Он встал, прошелся по тесной комнате.

— А теперь, к ноябрю, там и вовсе начнется ад. С Ляодунского залива задует штормовой ветер, а спрятаться негде. Мокрый снег, дождь, грязь жидкая, соленая, и не просыхает она никогда. Днем месишь ее по колено, а ночью прихватит морозом, и встанет вся острыми ледяными кочками. По таким идти, что по битому стеклу. Сапоги в клочья, ноги в кровь. Костра не разведешь, дров нет, один камыш сырой. Люди там живут в ямах да в шалашах, в этой жиже.

— Весело, — сказал я.

— Погоди, не все еще. — Горшков сел обратно, придвинулся. — Пуля там не главная твоя забота, доктор, хотя под Инкоу стреляют, и очень много. Там тебя другое жрет. Вода. Она там гнилая, болотная, пить нельзя, а пьют, потому что другой нет. И от той воды дизентерия да тиф. Брюшняк косит роты подчистую. Я уже видал, как из батальона за месяц половина в лазарет легла, и не от ран. А там, в плавнях, еще хуже.

Он развел руками.

— Оттого и врачей там нет. Не потому, что не шлют, а из-за того, что они там сами дохнут наравне со всеми. Доктор приедет, месяц-другой повозится в этой грязи, воды глотнет сырой, и сам ляжет с брюшняком. И некому лечить. Замкнутый круг.

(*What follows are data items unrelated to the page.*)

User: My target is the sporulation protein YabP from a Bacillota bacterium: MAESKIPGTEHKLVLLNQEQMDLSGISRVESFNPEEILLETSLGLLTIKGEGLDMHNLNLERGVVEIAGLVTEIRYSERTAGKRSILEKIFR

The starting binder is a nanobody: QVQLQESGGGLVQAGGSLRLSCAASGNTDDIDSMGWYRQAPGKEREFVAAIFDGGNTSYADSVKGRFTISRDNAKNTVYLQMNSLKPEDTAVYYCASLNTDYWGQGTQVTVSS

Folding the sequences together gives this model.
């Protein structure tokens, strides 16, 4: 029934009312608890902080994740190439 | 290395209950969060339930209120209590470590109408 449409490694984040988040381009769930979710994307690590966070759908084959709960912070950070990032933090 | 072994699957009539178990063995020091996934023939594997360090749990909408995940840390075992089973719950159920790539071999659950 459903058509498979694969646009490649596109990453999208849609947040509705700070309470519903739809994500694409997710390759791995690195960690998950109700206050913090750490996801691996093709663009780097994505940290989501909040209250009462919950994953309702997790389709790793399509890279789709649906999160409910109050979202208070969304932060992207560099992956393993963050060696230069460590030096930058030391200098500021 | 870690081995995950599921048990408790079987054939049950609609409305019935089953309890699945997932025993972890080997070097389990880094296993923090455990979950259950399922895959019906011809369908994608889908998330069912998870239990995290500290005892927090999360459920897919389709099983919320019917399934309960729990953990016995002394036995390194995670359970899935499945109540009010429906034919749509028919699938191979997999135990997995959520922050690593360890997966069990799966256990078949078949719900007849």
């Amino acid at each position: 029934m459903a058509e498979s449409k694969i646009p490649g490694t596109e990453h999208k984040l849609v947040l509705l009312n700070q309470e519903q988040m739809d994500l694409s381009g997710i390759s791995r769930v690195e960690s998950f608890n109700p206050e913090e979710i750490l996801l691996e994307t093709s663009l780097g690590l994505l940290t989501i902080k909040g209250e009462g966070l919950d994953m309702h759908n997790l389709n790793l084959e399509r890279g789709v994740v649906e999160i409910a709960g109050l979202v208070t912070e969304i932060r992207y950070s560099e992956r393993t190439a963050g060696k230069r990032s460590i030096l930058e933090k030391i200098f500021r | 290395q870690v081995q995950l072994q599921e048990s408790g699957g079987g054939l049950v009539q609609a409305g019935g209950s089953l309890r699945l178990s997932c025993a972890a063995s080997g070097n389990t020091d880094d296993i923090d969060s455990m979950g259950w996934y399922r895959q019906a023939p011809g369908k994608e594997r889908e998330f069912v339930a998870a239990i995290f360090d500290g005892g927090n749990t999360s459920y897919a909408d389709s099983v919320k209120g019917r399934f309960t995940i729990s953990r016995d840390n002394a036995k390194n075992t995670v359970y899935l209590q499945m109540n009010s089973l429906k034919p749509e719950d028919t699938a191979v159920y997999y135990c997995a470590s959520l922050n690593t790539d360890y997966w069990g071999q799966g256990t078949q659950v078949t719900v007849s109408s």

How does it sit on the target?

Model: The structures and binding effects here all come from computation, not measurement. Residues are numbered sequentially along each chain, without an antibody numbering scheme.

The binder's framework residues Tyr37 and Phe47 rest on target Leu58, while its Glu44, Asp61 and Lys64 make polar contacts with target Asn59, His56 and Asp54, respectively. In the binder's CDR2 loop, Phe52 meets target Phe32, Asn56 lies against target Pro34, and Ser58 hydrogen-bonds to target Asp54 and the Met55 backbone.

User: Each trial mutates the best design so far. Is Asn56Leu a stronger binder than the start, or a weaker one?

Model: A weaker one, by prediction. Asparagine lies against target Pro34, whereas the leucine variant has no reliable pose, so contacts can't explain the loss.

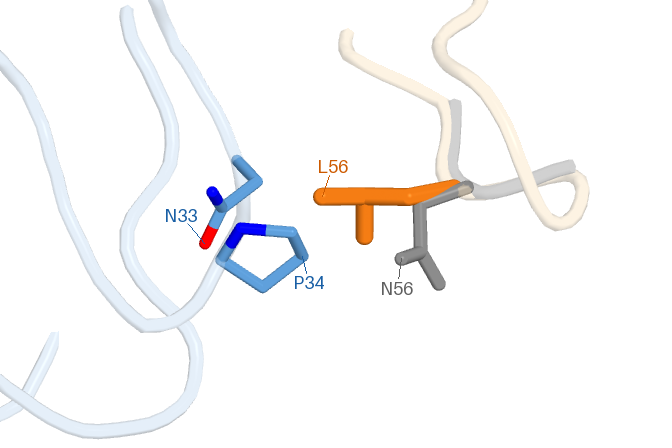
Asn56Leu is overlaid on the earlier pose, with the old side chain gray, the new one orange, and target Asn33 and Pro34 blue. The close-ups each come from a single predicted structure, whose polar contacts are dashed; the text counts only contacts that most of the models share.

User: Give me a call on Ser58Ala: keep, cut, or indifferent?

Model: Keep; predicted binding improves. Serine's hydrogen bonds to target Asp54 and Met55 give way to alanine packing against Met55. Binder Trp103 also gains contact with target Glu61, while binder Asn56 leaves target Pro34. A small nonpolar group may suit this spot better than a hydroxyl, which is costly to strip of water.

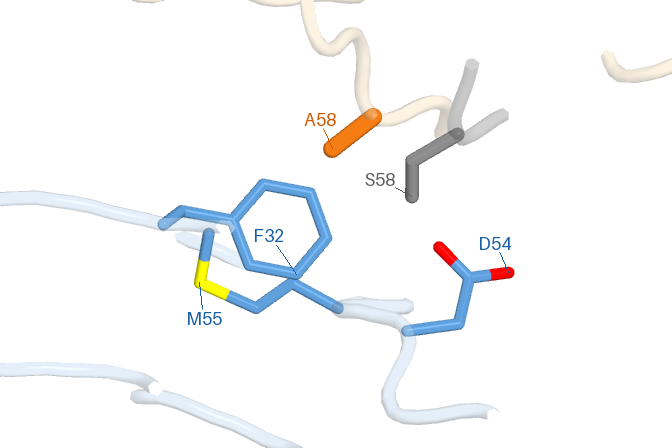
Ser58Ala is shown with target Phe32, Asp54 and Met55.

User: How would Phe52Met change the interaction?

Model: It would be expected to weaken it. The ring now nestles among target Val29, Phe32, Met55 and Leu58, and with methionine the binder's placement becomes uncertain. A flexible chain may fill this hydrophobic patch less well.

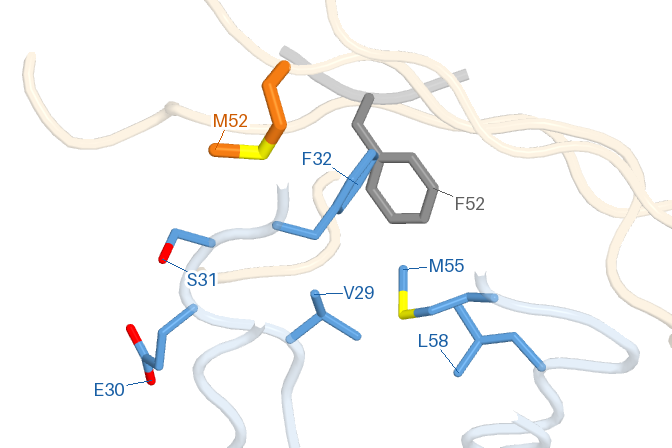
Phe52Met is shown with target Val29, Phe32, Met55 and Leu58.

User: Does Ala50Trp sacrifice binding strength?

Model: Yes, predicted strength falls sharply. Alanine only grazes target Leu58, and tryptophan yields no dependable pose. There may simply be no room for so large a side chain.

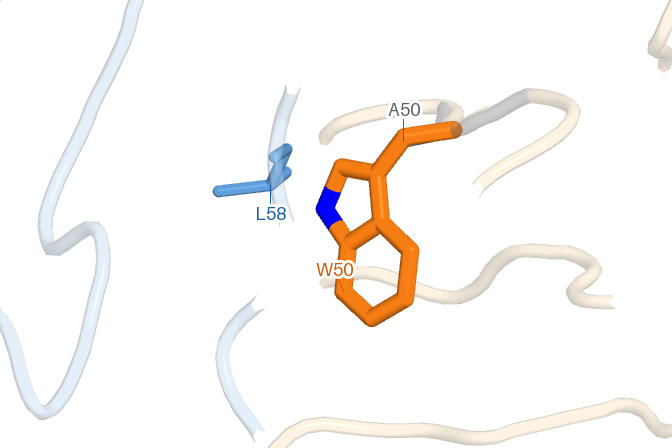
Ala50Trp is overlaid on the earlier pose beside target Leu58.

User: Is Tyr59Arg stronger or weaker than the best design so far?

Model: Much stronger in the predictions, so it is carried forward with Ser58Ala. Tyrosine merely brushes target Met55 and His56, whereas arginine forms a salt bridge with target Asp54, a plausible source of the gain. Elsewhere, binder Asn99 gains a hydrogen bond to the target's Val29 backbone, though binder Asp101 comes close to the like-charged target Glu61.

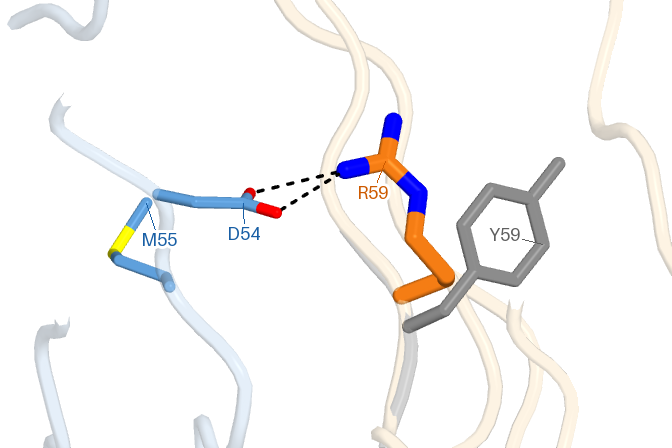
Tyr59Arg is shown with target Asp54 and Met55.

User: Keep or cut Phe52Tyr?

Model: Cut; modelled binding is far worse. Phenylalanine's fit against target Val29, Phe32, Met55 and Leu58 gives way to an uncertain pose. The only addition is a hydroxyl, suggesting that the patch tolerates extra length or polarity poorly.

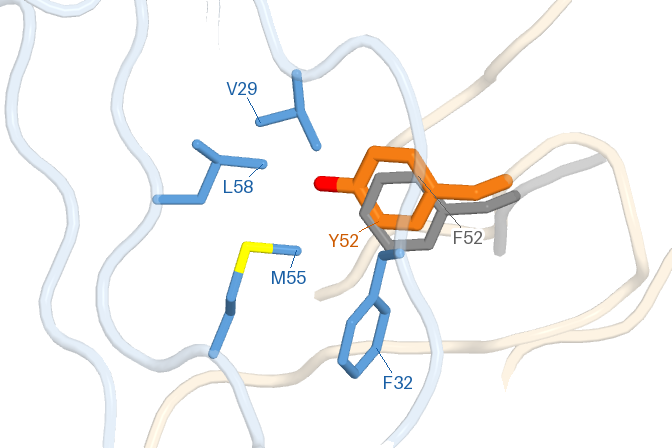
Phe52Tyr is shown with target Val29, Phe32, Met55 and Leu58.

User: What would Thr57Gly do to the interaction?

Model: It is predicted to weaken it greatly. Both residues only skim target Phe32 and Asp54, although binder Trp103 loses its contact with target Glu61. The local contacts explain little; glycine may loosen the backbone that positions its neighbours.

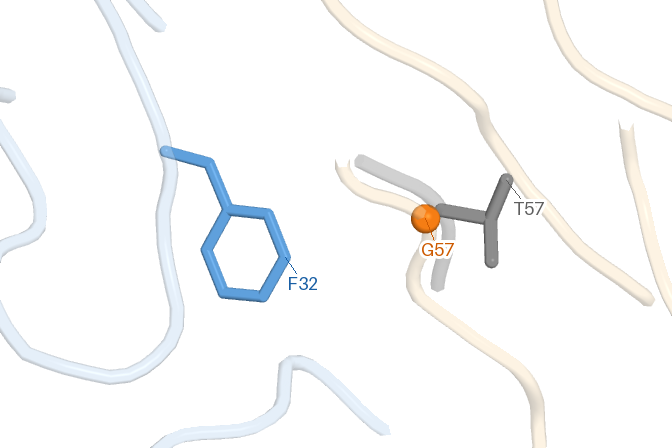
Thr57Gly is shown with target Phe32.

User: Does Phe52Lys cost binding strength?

— Кипяченую воду пить, — сказал я. — Только кипяченую. Это я уже слышал.

— Слышать мало. Ты ее там вскипяти попробуй, на сыром камыше. — Горшков вздохнул. — Ты вот что. Запасись. Спирту возьми побольше, чаю, сухарей. Сапоги достань добрые, и портянок шерстяных пар несколько, ноги в сухости держи любой ценой, иначе пропадешь. И хины. Ее не забудь, лихорадка там тоже гуляет.

— Достану, — сказал я.

Чай мы все-таки выпили. Молча. Горшков еще что-то говорил про переправы и про то, как осенью на лиманах туман с утра стоит стеной, и как в нем легко заплутать и выйти не к своим. Потом попрощались. Он крепко пожал мне руку и подержал чуть дольше, чем надо.

— Ты уж вернись, доктор, — сказал он.

Вечер ушел на сборы (хотя чего собирать-то), покупку хины в аптеке, спирта и еще прочего, что может понадобиться.

Я разделся, лег и погасил лампу. За окном погромыхивало на станции, лязгали буфера, перекликались сцепщики, готовили утренние составы. Один из них повезет меня на юг. Я закрыл глаза и думал, что не усну, буду до утра ворочаться и думать, что делать там, на фронте. Но усталость взяла свое, и я сразу провалился.

Мне приснилась Анна.

Петербург, моя комната на Суворовском, тесная, под крышей, с черным ночным окном. Анна сидела напротив. Прямая, тонкая, руки на коленях.

Она ничего не говорила. Просто смотрела на меня, молча и внимательно. Я хотел что-то сказать ей, и не мог, во сне всегда так. А она смотрела и смотрела. В комнате было тихо, а за окном стояла ночь.